§ **WHAT NEEDS TO BE DONE**:
In the records that follow, count the lines where the string "measured" appears, and give the count with nothing added.

Recorded data:
++++

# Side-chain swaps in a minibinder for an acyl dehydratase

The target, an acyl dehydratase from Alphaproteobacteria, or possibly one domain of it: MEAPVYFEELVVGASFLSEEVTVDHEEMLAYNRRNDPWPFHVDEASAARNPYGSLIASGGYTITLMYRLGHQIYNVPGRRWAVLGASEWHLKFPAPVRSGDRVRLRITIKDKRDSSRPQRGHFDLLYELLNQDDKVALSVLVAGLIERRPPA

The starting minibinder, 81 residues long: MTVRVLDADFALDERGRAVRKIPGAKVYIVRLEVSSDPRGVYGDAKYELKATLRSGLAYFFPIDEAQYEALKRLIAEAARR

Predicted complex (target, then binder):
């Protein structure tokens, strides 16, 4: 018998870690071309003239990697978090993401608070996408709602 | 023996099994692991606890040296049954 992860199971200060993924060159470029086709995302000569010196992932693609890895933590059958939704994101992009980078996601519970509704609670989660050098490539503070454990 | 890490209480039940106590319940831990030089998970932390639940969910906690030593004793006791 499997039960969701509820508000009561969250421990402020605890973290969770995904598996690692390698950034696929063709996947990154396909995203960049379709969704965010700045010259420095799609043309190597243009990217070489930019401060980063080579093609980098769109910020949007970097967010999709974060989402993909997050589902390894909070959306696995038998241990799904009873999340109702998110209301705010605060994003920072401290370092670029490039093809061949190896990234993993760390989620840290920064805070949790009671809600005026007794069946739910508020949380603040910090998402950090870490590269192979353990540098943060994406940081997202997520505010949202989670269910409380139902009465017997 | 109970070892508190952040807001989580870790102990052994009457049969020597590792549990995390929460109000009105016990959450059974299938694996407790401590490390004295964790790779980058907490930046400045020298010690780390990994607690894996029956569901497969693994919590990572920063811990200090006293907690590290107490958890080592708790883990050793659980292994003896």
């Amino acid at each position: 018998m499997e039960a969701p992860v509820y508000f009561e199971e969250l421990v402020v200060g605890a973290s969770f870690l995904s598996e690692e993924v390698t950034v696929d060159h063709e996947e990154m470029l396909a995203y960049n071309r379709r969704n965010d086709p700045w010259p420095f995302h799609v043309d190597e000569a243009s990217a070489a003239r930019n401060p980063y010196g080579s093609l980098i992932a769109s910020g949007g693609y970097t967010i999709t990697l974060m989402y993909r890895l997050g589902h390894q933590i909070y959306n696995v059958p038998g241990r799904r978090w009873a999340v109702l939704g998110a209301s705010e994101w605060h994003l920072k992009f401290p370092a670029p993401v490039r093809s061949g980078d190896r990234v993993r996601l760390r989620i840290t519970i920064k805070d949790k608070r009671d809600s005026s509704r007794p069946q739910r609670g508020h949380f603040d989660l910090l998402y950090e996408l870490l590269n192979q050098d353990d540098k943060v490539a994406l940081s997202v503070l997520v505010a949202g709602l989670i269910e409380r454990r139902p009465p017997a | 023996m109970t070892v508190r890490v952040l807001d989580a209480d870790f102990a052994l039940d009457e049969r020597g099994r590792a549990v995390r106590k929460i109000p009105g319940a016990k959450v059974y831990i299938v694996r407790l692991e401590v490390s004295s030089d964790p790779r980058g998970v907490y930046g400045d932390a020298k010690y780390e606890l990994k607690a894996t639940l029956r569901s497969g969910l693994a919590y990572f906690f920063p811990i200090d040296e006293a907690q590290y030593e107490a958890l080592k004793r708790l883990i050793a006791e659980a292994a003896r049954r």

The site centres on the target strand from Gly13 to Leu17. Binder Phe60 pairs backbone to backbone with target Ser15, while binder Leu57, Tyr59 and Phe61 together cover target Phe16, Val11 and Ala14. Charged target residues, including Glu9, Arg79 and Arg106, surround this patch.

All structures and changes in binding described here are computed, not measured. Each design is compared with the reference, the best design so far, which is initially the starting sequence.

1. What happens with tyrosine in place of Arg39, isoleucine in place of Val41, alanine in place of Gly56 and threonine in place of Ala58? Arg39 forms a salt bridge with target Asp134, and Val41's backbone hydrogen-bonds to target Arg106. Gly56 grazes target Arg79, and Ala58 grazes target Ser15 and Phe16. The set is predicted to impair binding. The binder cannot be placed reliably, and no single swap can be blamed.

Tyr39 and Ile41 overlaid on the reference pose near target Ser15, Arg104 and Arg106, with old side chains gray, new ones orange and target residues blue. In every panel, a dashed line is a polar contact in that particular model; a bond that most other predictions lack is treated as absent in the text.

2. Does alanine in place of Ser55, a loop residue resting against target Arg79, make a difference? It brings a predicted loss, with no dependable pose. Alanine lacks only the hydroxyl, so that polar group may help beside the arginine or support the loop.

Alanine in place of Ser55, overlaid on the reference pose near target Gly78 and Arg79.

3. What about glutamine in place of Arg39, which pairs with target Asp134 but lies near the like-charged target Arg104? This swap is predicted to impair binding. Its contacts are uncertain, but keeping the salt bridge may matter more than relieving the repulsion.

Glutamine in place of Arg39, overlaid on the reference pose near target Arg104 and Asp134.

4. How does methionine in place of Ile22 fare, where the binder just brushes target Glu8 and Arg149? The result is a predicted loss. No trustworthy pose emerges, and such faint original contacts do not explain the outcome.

++++

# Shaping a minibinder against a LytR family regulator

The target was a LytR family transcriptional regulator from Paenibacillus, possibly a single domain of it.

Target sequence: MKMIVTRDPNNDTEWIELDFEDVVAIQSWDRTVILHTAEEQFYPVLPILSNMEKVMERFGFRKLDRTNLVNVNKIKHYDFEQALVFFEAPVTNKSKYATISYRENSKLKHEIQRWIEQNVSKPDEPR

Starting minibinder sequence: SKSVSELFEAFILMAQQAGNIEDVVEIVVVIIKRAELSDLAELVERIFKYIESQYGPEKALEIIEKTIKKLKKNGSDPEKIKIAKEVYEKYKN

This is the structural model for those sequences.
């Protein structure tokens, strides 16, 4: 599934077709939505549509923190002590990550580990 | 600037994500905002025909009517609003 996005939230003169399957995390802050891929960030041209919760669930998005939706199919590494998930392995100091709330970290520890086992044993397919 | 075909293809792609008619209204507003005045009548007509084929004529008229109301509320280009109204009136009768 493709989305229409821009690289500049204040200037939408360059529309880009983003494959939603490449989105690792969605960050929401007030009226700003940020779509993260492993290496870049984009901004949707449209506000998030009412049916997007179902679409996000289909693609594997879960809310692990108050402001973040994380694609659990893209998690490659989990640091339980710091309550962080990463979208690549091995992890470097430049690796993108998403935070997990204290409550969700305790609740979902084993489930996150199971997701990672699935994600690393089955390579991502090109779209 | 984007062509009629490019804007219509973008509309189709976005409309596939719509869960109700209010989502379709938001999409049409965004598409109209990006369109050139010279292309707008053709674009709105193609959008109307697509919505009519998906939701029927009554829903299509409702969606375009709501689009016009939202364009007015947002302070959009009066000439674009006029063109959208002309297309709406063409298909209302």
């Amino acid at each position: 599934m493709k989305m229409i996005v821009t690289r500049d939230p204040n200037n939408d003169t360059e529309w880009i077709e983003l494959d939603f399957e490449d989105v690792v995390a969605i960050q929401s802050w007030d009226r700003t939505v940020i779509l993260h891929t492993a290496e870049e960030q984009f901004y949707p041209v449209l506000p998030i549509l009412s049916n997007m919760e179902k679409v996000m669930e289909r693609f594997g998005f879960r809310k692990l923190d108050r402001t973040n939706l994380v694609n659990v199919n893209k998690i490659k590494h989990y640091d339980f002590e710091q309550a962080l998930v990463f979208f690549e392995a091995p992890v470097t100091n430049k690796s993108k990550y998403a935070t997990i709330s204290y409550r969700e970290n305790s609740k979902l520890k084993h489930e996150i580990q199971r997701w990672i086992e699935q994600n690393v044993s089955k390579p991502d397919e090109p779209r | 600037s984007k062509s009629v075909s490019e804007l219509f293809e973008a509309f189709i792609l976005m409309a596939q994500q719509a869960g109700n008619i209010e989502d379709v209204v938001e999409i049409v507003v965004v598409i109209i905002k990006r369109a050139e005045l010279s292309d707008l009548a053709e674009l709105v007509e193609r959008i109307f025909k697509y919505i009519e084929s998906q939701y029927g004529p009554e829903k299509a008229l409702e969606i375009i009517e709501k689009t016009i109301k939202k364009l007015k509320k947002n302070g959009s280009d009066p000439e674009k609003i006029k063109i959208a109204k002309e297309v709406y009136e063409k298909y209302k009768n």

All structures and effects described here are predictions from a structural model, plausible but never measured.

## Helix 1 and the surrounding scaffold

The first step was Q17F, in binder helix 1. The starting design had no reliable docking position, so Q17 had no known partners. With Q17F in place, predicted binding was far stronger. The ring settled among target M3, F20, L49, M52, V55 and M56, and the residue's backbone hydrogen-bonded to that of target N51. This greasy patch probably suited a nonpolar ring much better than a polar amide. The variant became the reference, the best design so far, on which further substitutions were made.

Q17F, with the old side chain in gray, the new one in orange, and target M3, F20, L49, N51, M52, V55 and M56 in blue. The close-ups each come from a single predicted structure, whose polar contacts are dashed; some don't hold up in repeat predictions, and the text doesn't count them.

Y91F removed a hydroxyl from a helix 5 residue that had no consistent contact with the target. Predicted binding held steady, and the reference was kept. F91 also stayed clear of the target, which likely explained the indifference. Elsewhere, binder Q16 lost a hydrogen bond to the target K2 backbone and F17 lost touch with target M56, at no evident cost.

++++

§ **EXERCISE RESULT**:
2